Closed-Loop Neurotechnology for Medical Applications
Closed-loop or feedback-controlled neurotechnologies combine measurement and stimulation with the goal of more accurately controlling the state of a specific physiological signal for therapeutic purposes. Thus, neurotechnologies belonging to this category should be able to both read from and stimulate the nervous system. For example, closed-loop systems to prevent seizures use intracranial electrodes to monitor brain signals. When those signals indicate an impending seizure, electrical stimulation is automatically delivered through intracranial electrodes to prevent the seizure onset.
To date, one system to suppress severe epileptic seizures, the NeuroPace RNS, has been granted FDA approval in the US (FDA, 2022). Other types of closed loop systems operate like a thermostat to regulate a physiological variable. For instance, using similar electrical recording and stimulation capabilities, researchers are working on techniques to adjust the amplitude or frequency of an electrical stimulus to maintain a variable—like movement—within a specified region. Closed-loop systems can provide more patient-specific therapies, and rapidly adjust in real-time to maintain stable operation throughout the day.
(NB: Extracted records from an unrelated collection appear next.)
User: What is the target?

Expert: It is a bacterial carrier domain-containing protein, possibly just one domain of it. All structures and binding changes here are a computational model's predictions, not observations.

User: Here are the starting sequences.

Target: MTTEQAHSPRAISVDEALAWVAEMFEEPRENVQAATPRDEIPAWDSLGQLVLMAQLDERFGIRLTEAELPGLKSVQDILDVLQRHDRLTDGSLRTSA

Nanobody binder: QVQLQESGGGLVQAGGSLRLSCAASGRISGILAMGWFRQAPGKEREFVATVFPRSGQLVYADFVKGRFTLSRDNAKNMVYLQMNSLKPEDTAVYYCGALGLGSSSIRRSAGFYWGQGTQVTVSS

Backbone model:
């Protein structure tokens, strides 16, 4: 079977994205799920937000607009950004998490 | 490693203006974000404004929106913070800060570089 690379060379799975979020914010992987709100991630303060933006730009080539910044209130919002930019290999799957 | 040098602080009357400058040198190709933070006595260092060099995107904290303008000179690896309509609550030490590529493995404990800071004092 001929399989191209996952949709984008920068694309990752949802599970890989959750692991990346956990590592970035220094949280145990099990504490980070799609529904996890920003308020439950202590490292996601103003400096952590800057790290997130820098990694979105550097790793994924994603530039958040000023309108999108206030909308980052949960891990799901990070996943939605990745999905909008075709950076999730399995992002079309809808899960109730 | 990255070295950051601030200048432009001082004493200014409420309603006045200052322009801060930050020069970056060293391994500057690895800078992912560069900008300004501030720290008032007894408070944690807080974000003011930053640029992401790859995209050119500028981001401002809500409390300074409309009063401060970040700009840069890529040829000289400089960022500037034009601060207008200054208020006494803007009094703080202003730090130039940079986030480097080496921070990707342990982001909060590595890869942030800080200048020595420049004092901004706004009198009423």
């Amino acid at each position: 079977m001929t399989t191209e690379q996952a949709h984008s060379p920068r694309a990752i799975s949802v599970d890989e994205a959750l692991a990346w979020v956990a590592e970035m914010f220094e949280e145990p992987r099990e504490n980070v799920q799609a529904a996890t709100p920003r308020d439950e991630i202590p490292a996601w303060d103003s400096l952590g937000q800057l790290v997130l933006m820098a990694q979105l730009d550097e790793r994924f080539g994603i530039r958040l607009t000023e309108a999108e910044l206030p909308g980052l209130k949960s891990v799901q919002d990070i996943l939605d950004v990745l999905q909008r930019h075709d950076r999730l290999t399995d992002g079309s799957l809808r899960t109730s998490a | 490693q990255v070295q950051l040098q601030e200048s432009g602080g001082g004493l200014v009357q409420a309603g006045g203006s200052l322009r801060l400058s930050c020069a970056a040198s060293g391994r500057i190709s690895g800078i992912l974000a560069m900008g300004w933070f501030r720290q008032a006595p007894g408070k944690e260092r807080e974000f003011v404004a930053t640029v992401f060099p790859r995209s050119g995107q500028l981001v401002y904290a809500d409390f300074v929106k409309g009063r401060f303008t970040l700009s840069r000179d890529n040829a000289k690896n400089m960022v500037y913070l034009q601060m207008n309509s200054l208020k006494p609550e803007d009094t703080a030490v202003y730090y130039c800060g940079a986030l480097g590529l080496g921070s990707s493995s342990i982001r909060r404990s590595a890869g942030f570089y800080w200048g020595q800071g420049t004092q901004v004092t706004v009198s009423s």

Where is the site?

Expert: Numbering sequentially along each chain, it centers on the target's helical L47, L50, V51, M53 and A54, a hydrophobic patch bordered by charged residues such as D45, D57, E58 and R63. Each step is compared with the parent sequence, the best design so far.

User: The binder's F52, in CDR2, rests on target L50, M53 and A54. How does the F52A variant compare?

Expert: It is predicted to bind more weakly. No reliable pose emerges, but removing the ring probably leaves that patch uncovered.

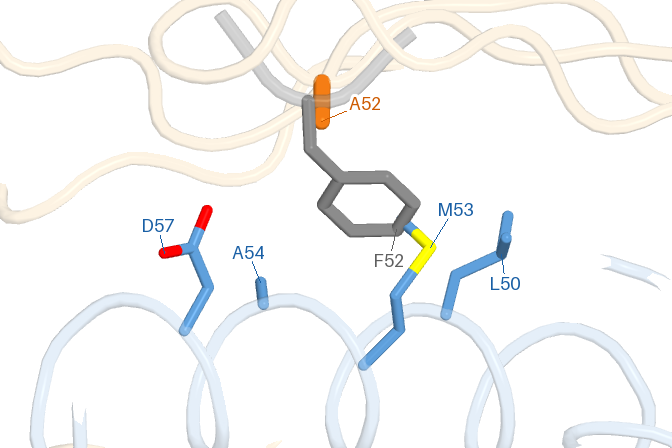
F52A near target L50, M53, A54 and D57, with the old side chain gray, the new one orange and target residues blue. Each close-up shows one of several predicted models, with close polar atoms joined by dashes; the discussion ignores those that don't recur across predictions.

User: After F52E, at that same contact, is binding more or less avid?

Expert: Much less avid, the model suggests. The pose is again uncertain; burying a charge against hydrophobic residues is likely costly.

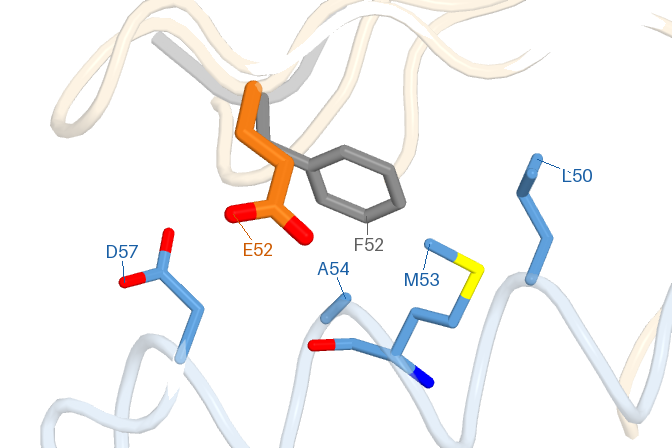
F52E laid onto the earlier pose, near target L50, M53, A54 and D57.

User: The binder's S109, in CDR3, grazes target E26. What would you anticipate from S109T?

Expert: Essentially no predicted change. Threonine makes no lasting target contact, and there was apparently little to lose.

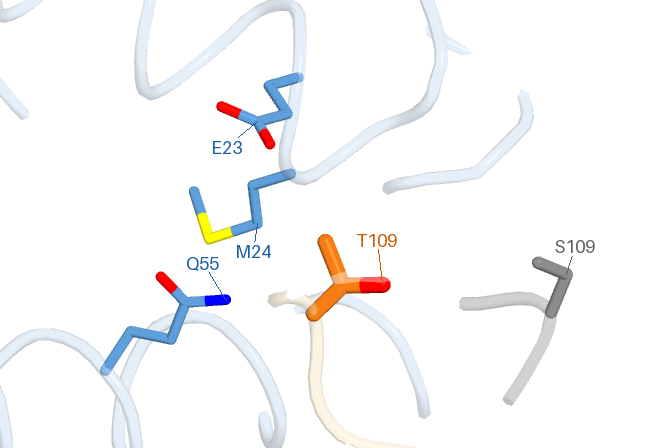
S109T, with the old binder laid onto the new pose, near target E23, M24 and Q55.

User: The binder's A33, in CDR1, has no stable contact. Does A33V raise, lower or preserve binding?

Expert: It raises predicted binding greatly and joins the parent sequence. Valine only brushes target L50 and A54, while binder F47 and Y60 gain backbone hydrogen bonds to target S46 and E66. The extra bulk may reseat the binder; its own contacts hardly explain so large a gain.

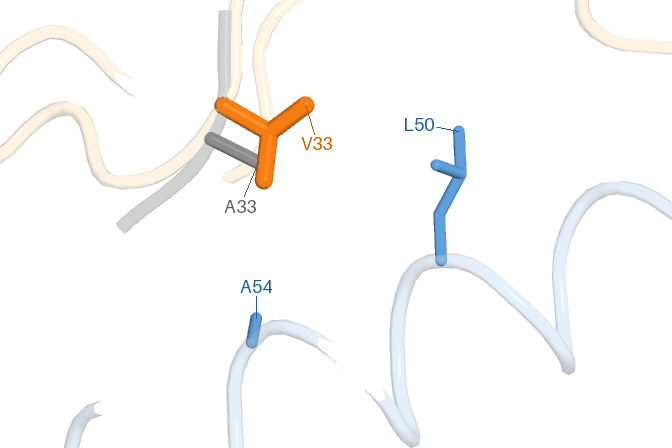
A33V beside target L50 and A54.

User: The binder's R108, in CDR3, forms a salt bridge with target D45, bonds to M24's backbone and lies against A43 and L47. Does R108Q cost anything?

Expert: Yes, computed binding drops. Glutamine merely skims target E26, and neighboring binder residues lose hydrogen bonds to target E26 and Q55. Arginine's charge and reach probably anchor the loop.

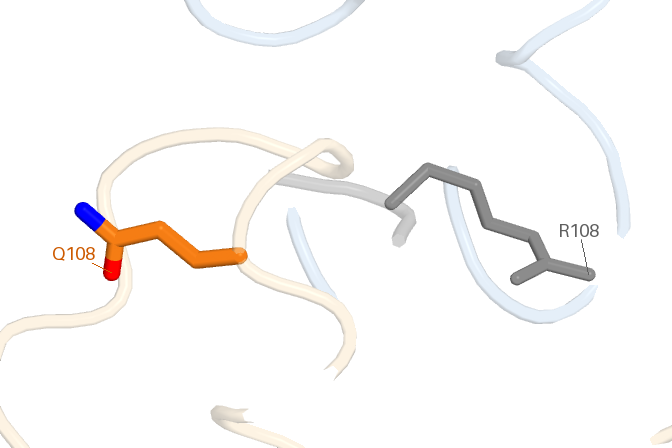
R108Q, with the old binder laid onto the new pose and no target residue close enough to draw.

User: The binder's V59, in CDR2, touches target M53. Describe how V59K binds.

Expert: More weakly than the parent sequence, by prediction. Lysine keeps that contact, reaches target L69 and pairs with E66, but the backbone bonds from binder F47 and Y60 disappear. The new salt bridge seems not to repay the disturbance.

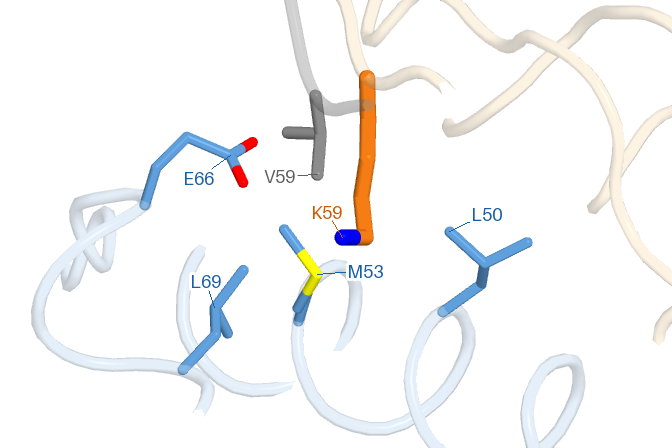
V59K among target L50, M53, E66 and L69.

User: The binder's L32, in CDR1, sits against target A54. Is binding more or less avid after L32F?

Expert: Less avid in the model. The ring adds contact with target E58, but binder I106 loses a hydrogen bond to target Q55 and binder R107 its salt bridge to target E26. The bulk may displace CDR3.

In many cases these closed-loop systems can also be more energy-efficient. Note that certain technologies, such as intracortical BCIs used for the real-time control of a computer interface or physical end effector, may be classified as neurophysiologically closed-loop (AKA “human-in-the-loop”) systems even when they do not incorporate any direct neural stimulation feedback. The reason is that these systems use recorded neural activity to control an external apparatus, which provides direct visual feedback to the controller (the user) about how to modulate its own activity to achieve better control. Hence, from a neurophysiological standpoint, the sensory feedback effectively closes the loop. These “human-in-the-loop” systems using open-loop BCI controllers should be distinguished from BCI systems that use an internal (“closed”) control loop to automatically modulate the output of the BCI decoder based on error signals measured by the system.